The positive numbers came at an opportune time for Beijing.
With the Communist party gathered for a congress that will unveil the country’s leaders for the next decade, officials can point to the rebound as evidence of their sound economic management.
Zhou Xiaochuan, central bank governor, made that case to reporters on Thursday, speaking a day before the data were released to the public but after he had already seen the numbers.
“October data are showing signs of improvement. The domestic economy is evolving in a good direction,” he said.
Industrial output growth rose to 9.6 per cent year on year in October from 9.2 per cent in September, while retail sales increased to 14.5 per cent year-on-year growth from 14.2 per cent.
Fixed-asset investment also picked up, as did newly started projects, an important predictor of future spending.
“The key question for investors is whether China’s economic growth has truly bottomed out. Based on October data… the answer is firmly yes” said Lu Ting, an economist with Bank of America-Merrill Lynch.
At the same time as Chinese economic activity improved in October, inflation slowed on the back of lower food prices. Analysts said this would give the government more space to deploy its pro-growth policy measures.
Consumer prices rose 1.7 per cent last month from a year earlier, down from September’s 1.9 per cent rise. Prices fell 0.1 per cent month on month, according to the national statistics bureau.

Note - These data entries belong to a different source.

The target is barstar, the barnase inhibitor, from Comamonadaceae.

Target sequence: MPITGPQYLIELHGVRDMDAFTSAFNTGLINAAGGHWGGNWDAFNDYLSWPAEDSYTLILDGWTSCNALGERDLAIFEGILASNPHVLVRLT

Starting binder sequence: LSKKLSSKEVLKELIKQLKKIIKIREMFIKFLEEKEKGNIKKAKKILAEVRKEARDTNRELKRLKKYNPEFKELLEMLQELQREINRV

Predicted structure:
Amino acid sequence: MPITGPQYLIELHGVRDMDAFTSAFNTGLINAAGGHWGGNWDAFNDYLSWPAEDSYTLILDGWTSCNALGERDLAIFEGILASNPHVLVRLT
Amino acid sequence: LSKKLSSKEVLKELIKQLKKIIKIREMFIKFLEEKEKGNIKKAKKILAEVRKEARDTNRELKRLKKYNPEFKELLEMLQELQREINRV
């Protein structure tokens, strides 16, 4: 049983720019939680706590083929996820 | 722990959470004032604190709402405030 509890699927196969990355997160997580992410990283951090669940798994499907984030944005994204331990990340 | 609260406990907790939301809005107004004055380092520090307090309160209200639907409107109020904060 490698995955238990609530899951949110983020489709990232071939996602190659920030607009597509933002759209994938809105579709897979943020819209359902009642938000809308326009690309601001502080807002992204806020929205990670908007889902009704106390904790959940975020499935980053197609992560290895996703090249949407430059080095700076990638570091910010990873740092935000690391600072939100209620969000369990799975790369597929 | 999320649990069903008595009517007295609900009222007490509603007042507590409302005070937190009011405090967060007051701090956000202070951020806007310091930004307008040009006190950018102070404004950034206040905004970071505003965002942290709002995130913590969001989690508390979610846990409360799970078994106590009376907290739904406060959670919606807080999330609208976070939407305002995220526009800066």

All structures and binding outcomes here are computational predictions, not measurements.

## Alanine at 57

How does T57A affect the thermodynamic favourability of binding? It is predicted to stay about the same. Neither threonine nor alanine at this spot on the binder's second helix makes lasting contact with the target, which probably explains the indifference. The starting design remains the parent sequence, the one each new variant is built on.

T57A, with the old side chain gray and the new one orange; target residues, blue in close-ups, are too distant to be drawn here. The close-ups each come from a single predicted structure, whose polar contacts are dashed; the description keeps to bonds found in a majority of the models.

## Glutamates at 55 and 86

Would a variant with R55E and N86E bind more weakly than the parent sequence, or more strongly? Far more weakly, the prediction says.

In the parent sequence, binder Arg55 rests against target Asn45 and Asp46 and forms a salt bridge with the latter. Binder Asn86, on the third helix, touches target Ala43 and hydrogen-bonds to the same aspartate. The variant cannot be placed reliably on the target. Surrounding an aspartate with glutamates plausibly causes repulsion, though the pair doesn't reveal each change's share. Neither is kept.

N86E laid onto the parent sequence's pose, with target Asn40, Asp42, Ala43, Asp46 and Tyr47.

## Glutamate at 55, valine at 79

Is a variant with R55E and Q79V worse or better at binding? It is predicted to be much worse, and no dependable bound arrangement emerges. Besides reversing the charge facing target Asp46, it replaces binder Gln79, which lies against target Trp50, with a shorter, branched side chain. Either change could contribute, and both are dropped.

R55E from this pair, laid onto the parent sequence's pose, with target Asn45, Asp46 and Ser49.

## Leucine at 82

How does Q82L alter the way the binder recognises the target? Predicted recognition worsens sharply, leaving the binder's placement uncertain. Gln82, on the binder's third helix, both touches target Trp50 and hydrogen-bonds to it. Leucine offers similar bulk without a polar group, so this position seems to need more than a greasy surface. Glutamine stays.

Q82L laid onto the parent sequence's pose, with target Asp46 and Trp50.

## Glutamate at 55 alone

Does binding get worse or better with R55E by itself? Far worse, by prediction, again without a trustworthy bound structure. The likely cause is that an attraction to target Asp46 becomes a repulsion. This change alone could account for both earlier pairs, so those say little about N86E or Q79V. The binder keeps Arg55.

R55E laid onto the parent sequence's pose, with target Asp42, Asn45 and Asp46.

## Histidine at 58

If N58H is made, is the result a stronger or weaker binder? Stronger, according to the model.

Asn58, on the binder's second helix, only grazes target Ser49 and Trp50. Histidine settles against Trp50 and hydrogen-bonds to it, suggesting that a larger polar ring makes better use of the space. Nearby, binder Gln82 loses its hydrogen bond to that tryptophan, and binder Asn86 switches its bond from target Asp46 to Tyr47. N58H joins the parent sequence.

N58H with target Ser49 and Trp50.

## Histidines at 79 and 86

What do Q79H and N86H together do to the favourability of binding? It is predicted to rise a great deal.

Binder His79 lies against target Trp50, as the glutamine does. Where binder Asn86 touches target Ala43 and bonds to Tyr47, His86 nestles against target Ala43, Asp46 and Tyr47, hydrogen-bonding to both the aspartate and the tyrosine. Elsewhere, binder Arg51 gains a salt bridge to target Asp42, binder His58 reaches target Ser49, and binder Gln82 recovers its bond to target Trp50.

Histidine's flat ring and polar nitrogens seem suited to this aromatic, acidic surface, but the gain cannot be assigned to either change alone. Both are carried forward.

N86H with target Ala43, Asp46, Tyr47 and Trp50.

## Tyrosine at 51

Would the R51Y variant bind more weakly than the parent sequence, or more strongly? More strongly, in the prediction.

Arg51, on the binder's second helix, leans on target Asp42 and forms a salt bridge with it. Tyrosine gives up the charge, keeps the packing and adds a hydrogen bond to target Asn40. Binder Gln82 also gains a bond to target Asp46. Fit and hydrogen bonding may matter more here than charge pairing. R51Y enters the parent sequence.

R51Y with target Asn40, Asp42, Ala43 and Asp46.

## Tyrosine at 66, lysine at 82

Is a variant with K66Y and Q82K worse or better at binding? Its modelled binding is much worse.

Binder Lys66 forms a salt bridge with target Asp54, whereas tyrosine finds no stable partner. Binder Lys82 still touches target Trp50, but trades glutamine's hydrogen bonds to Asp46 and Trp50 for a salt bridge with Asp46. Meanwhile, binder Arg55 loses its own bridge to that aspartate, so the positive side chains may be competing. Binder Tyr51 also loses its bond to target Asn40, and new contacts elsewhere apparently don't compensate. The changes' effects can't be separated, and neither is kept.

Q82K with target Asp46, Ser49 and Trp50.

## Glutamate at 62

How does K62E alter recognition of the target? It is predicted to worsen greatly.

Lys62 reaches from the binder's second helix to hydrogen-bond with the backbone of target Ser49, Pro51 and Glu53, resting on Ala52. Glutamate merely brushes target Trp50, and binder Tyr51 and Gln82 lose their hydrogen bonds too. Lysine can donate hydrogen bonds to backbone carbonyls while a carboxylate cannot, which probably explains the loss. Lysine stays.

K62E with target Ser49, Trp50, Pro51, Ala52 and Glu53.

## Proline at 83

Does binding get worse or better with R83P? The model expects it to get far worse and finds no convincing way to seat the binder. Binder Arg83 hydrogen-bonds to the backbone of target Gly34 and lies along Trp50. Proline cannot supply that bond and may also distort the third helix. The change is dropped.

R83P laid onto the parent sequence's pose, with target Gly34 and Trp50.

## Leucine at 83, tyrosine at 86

Inflation spiked last year in the wake of the government’s mammoth stimulus package that powered the economy through the global financial crisis. This year, when growth slowed more sharply than expected, Beijing took a conservative approach, approving more investment projects but refusing to shower the economy with cash as it did in 2009-10.
The central bank has used open market operations as its main tool, injecting liquidity on a weekly basis that can easily be withdrawn if prices start to rise too quickly.
For the time being, though, inflation is running at less than half of China’s official target of capping price rises at 4 per cent this year.
“The October CPI [consumer price index] confirms that inflation is currently not a main concern for the government. Policy easing will likely continue in Q4 [the fourth quarter] to support a growth recovery,” Zhang Zhiwei, an analyst with Nomura, wrote in a note to clients.